───── Records for the exercise

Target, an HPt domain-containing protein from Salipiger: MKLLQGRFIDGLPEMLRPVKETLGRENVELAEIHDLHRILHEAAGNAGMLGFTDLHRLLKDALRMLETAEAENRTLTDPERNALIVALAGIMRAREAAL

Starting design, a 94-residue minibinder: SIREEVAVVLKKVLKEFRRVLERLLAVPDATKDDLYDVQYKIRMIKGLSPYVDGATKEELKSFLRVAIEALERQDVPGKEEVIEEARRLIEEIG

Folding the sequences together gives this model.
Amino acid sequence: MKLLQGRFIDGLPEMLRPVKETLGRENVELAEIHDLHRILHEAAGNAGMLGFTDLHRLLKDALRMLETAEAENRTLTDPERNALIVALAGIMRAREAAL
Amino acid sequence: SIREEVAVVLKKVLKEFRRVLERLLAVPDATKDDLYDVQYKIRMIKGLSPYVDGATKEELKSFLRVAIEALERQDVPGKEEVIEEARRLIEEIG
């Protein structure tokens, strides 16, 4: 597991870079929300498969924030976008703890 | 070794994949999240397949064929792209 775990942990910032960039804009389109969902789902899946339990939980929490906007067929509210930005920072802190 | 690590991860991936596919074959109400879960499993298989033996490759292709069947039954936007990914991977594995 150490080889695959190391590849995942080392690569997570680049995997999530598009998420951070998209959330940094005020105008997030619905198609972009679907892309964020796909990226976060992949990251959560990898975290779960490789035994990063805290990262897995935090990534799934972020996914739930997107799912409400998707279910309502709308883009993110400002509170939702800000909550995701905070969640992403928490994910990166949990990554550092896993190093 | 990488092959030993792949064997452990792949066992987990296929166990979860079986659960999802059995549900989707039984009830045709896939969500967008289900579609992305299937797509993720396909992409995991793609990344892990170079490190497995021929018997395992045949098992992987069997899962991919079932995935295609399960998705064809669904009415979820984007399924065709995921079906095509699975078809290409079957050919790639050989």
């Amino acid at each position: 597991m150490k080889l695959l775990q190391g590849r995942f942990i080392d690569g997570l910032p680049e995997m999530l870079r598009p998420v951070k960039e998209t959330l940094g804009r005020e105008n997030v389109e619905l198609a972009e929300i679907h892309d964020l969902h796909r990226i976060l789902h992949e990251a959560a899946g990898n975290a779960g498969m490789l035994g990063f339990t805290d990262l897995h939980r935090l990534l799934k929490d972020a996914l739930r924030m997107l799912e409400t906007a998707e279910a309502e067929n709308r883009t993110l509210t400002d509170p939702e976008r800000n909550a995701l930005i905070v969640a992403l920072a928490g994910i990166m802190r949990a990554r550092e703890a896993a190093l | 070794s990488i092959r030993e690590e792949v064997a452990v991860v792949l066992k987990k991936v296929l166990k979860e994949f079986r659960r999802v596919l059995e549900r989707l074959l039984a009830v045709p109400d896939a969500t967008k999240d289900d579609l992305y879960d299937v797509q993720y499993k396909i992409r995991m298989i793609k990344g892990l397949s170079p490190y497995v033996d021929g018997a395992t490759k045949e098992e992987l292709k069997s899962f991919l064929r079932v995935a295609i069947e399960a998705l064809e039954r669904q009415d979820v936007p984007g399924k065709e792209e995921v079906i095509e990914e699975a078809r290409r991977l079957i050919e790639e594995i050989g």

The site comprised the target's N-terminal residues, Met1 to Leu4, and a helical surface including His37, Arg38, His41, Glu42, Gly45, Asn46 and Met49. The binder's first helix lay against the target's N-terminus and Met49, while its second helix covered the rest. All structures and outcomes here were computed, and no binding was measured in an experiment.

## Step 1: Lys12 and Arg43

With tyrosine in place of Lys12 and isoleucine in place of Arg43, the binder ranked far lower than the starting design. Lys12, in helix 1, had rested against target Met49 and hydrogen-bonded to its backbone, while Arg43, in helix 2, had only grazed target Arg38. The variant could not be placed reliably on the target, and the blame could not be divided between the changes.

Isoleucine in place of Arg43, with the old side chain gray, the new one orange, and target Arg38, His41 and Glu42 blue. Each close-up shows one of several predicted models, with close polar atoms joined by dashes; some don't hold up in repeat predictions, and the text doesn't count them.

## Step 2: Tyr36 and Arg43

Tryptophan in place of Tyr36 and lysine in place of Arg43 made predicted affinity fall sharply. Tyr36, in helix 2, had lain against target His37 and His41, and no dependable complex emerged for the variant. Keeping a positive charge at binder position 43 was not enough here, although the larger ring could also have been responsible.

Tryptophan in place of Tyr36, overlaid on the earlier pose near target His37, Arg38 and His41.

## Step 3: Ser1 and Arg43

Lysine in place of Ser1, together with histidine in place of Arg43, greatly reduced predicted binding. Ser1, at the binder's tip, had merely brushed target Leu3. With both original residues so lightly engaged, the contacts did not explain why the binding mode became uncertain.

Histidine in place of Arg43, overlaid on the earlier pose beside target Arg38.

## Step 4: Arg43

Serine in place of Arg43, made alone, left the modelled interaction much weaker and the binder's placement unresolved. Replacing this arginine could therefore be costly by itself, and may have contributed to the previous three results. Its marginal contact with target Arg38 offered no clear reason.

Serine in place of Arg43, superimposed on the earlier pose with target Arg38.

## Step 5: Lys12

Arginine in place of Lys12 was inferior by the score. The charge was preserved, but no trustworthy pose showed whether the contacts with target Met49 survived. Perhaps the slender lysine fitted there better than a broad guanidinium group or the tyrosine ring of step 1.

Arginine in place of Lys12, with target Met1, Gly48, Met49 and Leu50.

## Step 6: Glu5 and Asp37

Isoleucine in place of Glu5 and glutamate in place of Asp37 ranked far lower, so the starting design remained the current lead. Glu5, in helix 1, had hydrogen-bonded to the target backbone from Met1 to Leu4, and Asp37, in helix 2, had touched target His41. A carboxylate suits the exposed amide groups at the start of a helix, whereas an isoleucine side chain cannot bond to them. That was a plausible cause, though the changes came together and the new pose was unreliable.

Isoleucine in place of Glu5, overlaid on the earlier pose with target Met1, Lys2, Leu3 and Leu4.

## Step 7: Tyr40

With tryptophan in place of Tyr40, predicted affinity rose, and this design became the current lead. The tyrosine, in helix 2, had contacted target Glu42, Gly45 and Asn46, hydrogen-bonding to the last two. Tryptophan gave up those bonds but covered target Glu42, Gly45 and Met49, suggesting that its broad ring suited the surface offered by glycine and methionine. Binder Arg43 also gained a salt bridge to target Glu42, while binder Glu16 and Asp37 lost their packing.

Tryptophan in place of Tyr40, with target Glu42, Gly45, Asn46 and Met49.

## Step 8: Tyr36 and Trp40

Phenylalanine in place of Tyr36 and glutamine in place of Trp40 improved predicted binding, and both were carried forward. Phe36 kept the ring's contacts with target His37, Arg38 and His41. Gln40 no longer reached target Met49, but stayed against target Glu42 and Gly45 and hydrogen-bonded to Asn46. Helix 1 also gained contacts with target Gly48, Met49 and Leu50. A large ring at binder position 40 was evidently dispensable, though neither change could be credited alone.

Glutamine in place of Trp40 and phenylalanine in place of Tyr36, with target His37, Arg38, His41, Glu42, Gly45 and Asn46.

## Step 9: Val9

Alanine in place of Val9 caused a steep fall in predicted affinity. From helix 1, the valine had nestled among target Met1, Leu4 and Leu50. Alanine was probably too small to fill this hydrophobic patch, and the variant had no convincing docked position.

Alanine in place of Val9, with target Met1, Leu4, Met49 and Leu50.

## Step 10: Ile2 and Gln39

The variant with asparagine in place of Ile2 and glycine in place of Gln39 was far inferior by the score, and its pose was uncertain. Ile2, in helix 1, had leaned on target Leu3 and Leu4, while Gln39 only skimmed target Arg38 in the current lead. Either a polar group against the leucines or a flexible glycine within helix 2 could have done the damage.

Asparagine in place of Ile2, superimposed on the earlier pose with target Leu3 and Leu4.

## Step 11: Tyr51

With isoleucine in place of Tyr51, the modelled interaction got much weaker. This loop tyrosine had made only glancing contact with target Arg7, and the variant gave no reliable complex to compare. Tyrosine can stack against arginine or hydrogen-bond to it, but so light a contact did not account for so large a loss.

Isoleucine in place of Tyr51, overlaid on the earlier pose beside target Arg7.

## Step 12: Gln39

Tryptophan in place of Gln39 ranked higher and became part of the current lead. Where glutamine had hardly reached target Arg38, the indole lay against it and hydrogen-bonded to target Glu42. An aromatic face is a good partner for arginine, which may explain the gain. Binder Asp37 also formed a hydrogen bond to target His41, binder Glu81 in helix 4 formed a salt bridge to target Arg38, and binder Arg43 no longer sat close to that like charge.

──────────

Give back, word for word, only the lines above from the line holding "The site comprised" to the line holding "## Step 1: Lys12 and Arg43", both included.

The site comprised the target's N-terminal residues, Met1 to Leu4, and a helical surface including His37, Arg38, His41, Glu42, Gly45, Asn46 and Met49. The binder's first helix lay against the target's N-terminus and Met49, while its second helix covered the rest. All structures and outcomes here were computed, and no binding was measured in an experiment.

## Step 1: Lys12 and Arg43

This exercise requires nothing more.